Abstract: We present a comprehensive architectural analysis for a proposed fault-tolerant quantum computer based on cat codes concatenated with outer quantum error-correcting codes. For the physical hardware, we propose a system of acoustic resonators coupled to superconducting circuits with a two-dimensional layout. Using estimated physical parameters for the hardware, we perform a detailed error analysis of measurements and gates, including CNOT and Toffoli gates. Having built a realistic noise model, we numerically simulate quantum error correction when the outer code is either a repetition code or a thin rectangular surface code. Our next step toward universal fault-tolerant quantum computation is a protocol for fault-tolerant Toffoli magic state preparation that significantly improves upon the fidelity of physical Toffoli gates at very low qubit cost. To achieve even lower overheads, we devise a new magic-state distillation protocol for Toffoli states. Combining these results together, we obtain realistic full-resource estimates of the physical error rates and overheads needed to run useful fault-tolerant quantum algorithms. We find that with around 1,000 superconducting circuit components, one could construct a fault-tolerant quantum computer that can run circuits which are currently intractable for classical computers. Hardware with 18,000 superconducting circuit components, in turn, could simulate the Hubbard model in a regime beyond the reach of classical computing.

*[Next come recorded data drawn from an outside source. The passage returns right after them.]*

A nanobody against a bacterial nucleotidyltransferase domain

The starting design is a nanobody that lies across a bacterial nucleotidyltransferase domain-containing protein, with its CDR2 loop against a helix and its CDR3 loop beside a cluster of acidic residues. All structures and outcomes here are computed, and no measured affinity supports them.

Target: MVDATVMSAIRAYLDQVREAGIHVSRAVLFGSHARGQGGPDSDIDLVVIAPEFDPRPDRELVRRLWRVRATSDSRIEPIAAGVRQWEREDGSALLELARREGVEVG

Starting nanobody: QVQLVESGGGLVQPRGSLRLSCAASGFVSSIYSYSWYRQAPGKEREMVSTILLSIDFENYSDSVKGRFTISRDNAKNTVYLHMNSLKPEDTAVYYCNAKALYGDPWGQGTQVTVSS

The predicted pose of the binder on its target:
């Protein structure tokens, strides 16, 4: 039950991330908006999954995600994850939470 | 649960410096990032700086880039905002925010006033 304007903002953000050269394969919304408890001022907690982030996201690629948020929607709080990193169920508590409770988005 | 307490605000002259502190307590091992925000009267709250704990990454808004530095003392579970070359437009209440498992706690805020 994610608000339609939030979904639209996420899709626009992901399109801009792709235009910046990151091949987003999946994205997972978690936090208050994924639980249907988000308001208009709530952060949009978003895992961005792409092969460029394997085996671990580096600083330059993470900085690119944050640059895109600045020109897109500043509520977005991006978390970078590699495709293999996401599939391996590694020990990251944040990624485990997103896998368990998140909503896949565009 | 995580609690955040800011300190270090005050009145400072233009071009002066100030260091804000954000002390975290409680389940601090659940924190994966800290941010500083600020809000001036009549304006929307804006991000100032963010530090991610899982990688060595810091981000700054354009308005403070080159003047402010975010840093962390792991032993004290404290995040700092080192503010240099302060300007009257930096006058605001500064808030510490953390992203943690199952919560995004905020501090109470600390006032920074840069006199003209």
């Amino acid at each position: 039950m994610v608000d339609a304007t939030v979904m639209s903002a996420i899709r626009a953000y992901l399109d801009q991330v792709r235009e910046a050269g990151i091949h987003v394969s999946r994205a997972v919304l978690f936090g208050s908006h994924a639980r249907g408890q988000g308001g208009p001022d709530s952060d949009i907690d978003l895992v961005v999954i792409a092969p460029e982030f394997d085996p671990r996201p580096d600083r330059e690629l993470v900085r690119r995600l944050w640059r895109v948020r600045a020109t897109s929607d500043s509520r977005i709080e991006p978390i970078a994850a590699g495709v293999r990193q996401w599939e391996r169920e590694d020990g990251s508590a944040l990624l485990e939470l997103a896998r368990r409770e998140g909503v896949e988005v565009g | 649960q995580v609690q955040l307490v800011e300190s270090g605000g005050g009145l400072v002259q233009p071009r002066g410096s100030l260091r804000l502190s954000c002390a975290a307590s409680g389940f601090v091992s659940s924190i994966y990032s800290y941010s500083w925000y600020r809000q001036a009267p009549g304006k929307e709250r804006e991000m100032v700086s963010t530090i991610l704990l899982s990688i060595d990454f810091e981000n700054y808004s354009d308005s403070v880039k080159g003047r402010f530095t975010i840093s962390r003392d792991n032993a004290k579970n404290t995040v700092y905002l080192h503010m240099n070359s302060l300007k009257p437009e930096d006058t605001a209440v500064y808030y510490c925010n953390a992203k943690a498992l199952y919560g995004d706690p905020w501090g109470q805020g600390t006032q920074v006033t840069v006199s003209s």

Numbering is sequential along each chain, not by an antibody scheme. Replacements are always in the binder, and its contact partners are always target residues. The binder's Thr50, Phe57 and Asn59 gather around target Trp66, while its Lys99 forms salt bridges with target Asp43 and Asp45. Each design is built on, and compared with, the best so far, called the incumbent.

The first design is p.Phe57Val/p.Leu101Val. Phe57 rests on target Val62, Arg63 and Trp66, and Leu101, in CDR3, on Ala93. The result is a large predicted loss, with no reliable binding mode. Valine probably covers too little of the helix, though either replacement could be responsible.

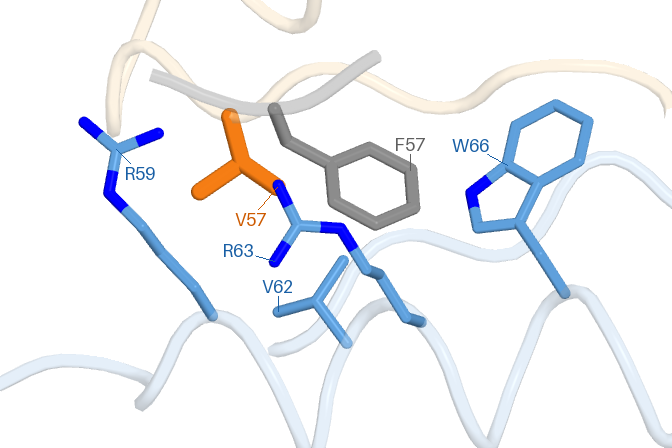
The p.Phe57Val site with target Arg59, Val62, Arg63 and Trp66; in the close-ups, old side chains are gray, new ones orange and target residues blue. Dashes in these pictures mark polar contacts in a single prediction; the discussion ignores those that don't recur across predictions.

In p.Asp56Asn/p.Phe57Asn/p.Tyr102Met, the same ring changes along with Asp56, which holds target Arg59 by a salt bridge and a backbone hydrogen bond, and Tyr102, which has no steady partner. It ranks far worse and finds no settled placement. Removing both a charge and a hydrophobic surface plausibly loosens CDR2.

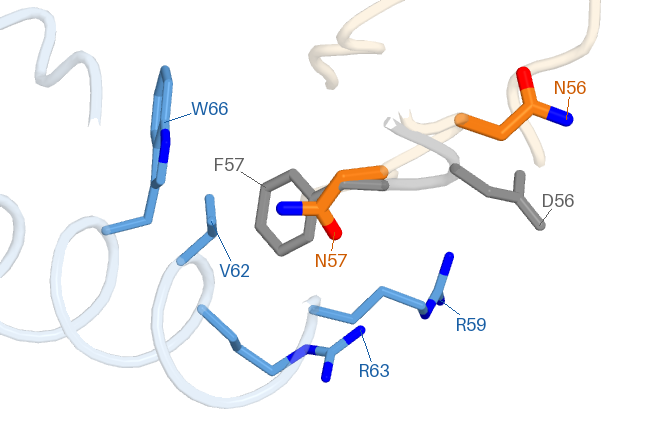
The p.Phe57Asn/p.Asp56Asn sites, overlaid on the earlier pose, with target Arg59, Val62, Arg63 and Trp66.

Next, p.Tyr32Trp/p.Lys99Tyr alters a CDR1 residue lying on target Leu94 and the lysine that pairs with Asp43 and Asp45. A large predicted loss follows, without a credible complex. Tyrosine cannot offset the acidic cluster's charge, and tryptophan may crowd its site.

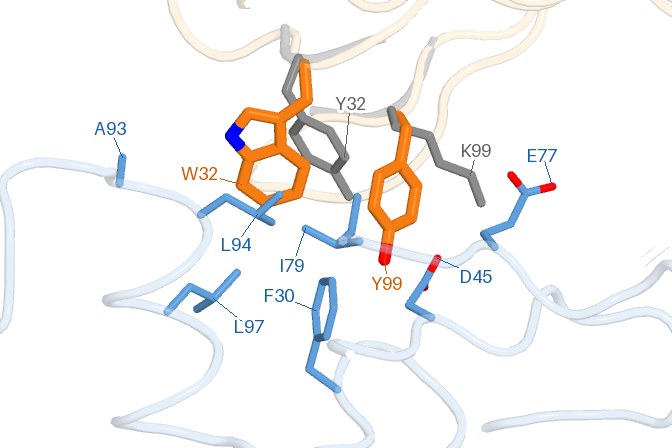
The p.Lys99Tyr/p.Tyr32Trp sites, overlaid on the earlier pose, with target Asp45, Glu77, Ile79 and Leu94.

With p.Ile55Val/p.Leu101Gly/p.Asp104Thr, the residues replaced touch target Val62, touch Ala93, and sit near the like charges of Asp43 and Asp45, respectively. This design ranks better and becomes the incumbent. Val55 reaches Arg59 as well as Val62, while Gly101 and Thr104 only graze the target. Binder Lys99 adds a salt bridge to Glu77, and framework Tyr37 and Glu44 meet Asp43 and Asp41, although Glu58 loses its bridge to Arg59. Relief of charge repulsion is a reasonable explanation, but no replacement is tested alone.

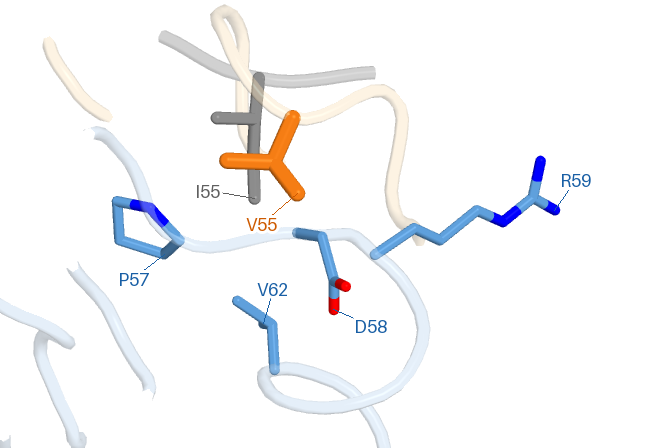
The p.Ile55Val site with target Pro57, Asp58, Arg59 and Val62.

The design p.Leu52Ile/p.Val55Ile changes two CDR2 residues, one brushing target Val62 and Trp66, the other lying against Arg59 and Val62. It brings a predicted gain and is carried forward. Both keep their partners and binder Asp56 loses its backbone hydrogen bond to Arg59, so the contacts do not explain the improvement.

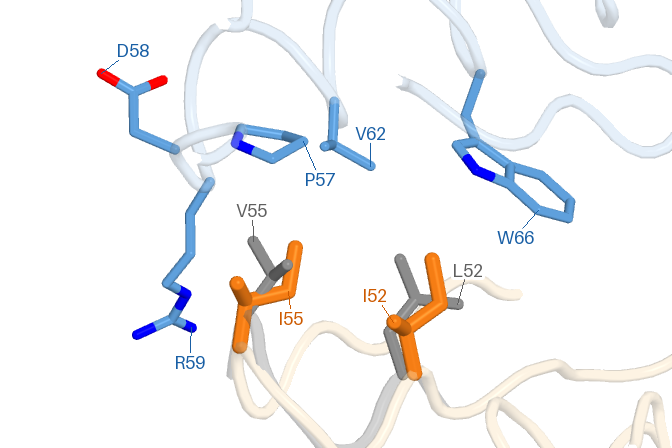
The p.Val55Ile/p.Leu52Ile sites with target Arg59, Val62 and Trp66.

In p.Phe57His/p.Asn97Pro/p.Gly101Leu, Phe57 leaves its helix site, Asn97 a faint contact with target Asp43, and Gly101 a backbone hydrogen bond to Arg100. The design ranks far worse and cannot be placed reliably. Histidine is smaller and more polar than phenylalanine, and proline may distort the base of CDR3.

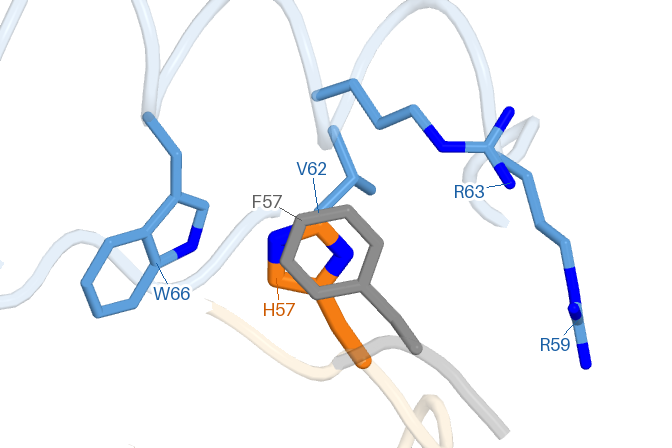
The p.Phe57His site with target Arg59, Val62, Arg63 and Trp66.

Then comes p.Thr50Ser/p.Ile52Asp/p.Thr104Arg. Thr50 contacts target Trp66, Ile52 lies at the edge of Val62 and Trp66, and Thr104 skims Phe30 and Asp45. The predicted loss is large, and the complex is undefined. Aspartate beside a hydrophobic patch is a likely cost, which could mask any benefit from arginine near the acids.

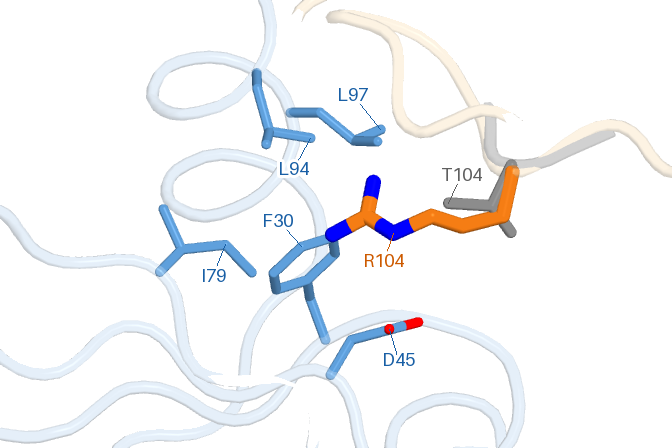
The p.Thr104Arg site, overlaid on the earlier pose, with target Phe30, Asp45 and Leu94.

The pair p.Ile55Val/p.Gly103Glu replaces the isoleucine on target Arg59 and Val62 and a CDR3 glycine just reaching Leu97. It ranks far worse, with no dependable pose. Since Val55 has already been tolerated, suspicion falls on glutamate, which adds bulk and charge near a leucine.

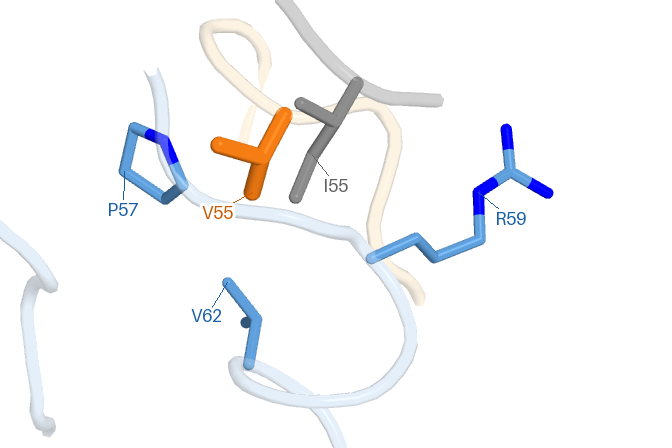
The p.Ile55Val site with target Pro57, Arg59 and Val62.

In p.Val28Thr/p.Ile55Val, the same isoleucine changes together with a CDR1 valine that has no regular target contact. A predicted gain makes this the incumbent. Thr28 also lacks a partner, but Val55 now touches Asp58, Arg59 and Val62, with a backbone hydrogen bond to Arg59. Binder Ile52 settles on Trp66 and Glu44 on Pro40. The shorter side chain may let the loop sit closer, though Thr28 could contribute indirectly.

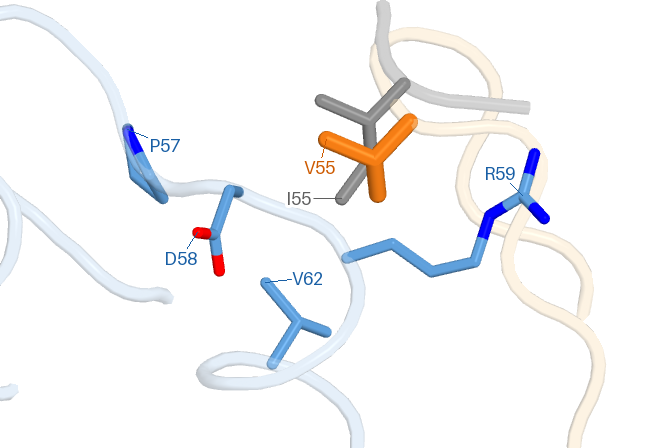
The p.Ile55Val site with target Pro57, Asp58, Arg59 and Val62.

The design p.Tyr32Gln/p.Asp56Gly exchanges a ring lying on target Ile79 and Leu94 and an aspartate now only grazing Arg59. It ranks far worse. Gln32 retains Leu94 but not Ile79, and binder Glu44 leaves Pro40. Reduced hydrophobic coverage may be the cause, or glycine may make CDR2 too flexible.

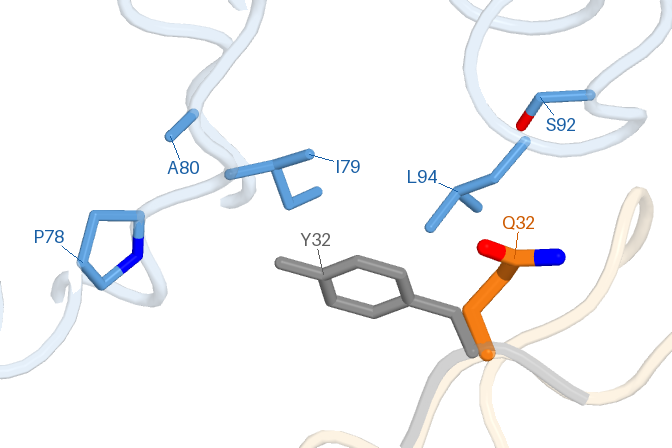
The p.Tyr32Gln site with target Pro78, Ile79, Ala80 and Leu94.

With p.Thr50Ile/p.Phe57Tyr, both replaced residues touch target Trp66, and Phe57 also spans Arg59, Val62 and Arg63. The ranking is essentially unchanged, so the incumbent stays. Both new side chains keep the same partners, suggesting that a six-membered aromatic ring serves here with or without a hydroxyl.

• The paper introduces a novel architecture for fault-tolerant quantum computing by concatenating bosonic cat codes with conventional error-correcting codes.
• It employs engineered two-phonon dissipation and rigorous numerical simulations to validate gate operations like CNOT and Toffoli at cat sizes up to |α|²=10.
• The paper demonstrates that optimized coupling between storage and buffer modes, along with effective syndrome extraction using repetition and surface codes, reduces logical error rates.

Building a Fault-Tolerant Quantum Computer Using Concatenated Cat Codes

The paper under discussion presents an architectural framework for constructing a fault-tolerant quantum computer. This framework leverages bosonic cat codes and superconducting circuit components, introducing an innovative approach to error correction in quantum computing. Central to this proposal is the concatenation of cat codes with traditional quantum error-correcting codes such as repetition and surface codes. By broadening the understanding of fault-tolerance mechanisms, this research provides a detailed analysis of both physical and logical layers of quantum computation.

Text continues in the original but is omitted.